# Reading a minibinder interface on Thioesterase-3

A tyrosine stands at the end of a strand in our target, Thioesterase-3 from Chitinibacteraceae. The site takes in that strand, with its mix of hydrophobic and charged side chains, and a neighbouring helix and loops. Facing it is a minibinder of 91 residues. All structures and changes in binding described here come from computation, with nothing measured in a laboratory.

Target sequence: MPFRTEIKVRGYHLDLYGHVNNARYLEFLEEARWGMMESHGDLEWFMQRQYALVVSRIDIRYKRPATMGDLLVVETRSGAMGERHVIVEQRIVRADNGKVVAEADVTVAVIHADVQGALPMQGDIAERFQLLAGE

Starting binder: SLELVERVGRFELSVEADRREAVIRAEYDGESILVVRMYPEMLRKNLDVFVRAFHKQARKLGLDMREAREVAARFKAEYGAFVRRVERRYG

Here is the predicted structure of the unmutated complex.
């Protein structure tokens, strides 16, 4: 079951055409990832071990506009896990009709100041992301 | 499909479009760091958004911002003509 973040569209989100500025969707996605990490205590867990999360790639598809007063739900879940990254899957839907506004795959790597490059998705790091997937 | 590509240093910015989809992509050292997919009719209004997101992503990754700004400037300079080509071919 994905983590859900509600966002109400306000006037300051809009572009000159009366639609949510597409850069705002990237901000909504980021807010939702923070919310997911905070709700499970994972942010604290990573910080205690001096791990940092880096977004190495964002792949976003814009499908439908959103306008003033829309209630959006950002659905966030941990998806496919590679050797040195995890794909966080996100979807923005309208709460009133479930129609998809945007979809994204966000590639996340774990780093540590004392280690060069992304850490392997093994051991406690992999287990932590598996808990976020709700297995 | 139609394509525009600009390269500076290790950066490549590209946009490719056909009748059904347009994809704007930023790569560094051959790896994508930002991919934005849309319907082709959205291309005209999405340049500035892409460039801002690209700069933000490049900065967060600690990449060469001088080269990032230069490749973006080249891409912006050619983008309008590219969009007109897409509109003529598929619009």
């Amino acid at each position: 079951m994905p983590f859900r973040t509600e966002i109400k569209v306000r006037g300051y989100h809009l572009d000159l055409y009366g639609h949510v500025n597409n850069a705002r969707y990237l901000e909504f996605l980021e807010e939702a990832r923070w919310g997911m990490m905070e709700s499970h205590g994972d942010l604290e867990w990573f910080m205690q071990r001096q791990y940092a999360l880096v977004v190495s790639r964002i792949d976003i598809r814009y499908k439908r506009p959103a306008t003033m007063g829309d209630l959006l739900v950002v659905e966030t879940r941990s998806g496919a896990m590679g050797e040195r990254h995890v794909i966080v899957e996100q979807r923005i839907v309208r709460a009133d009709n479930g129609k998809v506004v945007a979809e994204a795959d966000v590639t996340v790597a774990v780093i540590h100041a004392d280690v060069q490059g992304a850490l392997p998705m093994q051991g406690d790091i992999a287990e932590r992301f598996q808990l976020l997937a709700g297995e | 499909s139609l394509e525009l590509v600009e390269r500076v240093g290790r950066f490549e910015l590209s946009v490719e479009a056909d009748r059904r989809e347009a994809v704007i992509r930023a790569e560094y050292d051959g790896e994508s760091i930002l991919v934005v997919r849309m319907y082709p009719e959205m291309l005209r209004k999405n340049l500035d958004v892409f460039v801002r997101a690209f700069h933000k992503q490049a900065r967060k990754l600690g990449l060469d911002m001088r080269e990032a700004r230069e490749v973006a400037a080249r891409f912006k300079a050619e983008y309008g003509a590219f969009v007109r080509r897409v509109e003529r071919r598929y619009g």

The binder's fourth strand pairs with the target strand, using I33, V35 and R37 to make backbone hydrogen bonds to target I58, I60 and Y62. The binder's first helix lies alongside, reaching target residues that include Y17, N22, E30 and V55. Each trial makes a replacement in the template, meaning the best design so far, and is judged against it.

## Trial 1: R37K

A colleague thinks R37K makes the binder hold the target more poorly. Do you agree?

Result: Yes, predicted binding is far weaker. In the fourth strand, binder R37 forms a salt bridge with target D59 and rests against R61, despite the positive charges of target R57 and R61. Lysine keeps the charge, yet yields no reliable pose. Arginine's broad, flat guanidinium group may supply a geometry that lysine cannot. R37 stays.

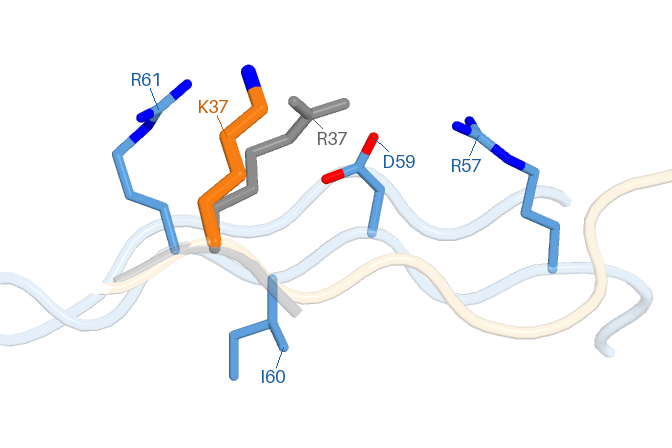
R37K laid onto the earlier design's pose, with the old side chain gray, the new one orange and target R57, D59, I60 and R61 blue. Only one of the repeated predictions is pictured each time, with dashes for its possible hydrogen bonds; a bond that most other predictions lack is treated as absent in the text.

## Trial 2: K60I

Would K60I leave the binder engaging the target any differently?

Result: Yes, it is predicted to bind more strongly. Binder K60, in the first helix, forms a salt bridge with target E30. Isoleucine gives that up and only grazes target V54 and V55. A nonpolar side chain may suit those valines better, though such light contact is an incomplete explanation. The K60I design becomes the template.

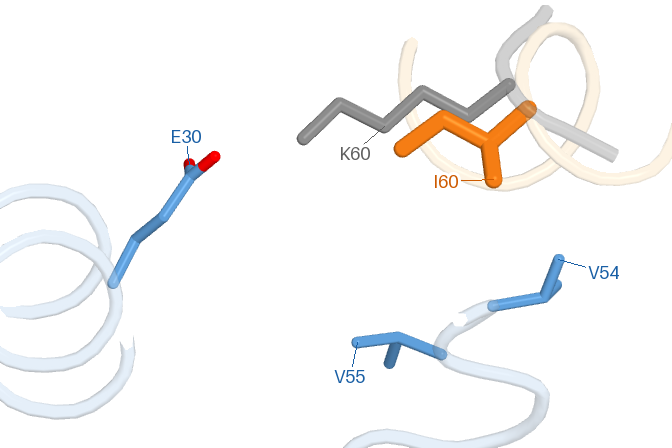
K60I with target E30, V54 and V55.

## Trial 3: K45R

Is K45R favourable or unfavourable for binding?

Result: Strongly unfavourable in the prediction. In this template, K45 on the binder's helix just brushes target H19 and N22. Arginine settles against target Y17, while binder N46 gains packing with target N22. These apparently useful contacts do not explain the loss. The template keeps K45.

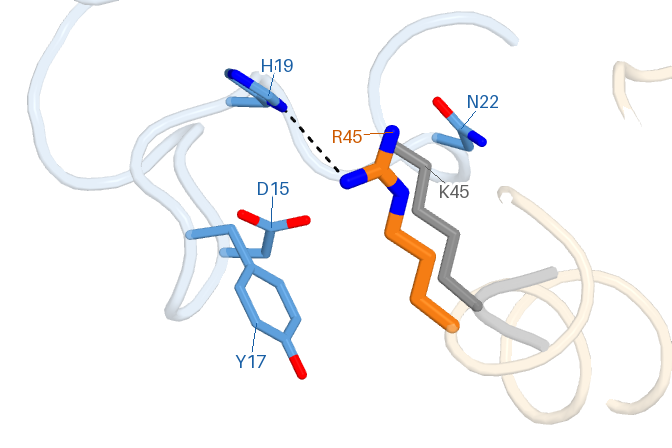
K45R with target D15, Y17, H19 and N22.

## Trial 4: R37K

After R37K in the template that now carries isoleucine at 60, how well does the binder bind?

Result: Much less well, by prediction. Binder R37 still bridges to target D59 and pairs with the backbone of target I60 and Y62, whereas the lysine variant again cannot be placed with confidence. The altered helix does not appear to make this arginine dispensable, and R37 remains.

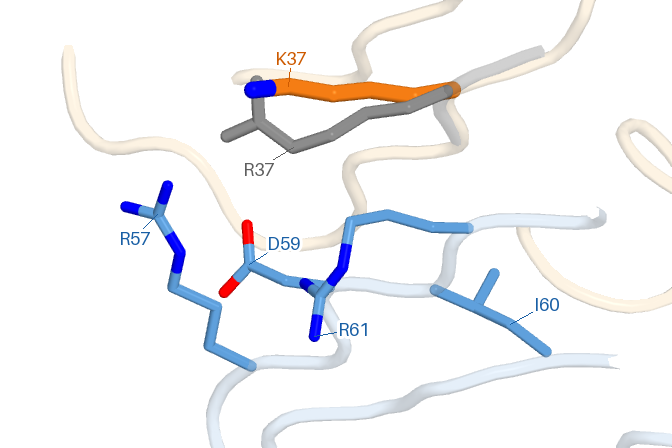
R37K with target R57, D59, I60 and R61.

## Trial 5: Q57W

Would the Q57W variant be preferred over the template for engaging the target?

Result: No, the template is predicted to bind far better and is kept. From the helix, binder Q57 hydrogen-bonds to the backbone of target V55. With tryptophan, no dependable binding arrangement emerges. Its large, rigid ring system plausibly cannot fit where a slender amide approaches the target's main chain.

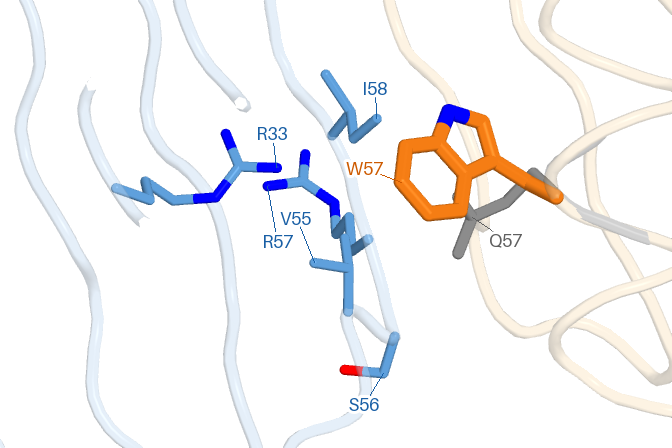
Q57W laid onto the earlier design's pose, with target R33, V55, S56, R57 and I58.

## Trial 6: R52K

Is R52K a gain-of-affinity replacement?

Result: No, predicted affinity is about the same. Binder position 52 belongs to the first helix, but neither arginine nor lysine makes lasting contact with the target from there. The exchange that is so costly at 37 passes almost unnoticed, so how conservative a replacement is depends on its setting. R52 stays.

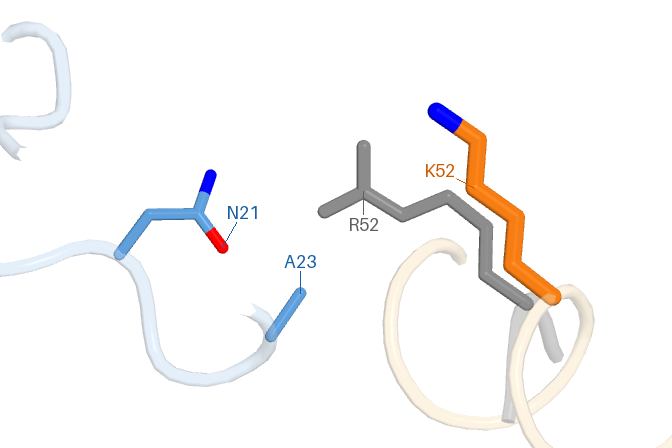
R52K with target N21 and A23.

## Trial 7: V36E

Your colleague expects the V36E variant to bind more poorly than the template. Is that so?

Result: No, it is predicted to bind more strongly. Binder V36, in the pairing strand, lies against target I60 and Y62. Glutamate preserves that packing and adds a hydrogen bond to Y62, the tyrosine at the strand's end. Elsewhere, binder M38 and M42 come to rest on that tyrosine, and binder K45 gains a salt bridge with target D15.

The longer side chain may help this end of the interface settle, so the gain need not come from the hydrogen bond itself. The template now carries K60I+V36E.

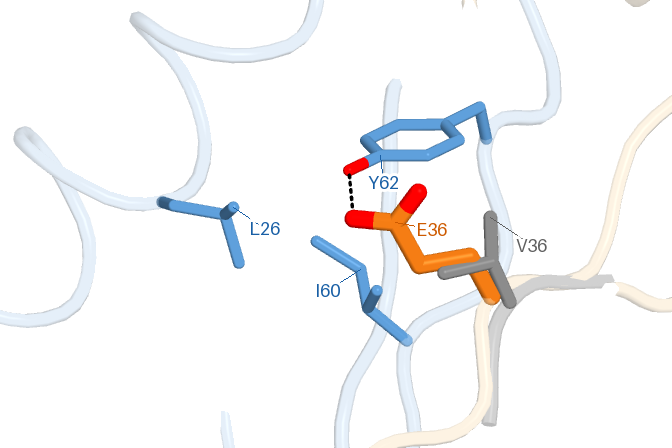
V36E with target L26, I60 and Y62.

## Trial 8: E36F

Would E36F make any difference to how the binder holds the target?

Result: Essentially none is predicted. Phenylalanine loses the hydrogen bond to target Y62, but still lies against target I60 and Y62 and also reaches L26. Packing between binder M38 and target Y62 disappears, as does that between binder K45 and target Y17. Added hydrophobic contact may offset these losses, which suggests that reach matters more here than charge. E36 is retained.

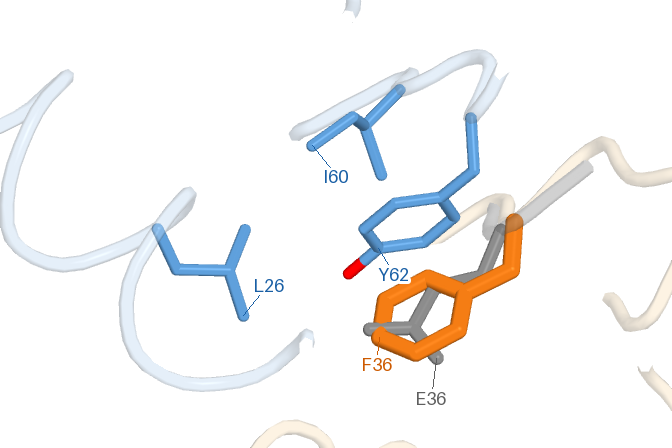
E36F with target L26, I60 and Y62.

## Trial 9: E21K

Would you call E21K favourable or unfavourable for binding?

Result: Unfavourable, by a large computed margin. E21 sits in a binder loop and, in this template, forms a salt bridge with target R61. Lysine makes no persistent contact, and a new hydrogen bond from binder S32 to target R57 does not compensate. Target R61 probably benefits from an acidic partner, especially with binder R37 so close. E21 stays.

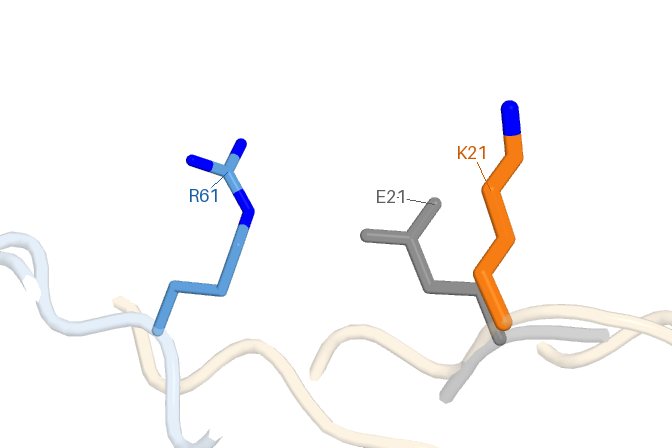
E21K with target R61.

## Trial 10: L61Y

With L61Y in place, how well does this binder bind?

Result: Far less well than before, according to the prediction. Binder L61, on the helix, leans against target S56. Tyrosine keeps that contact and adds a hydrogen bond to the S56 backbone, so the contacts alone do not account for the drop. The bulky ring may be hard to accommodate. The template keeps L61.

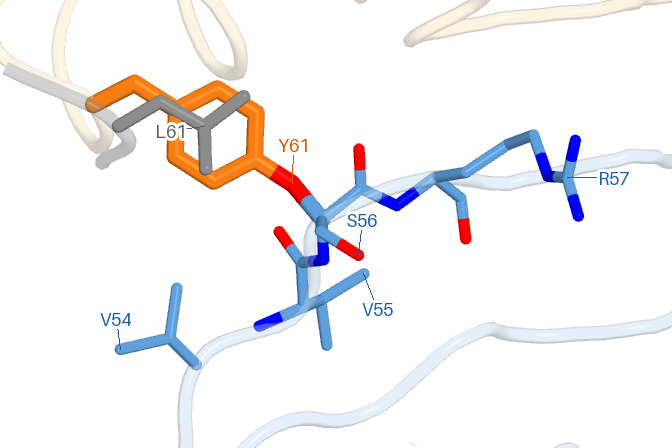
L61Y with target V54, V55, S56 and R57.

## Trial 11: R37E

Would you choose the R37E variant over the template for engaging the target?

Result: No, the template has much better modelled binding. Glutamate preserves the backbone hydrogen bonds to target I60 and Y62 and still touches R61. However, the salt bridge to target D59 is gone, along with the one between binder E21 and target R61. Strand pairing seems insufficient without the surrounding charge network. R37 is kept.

> _Problem details_: Print the line containing "L61Y with target V54, V55, S56 and R57." and every line after it to the end of the records above, exactly as written, and nothing else.

> _Answer box_:
L61Y with target V54, V55, S56 and R57.

## Trial 11: R37E

Would you choose the R37E variant over the template for engaging the target?

Result: No, the template has much better modelled binding. Glutamate preserves the backbone hydrogen bonds to target I60 and Y62 and still touches R61. However, the salt bridge to target D59 is gone, along with the one between binder E21 and target R61. Strand pairing seems insufficient without the surrounding charge network. R37 is kept.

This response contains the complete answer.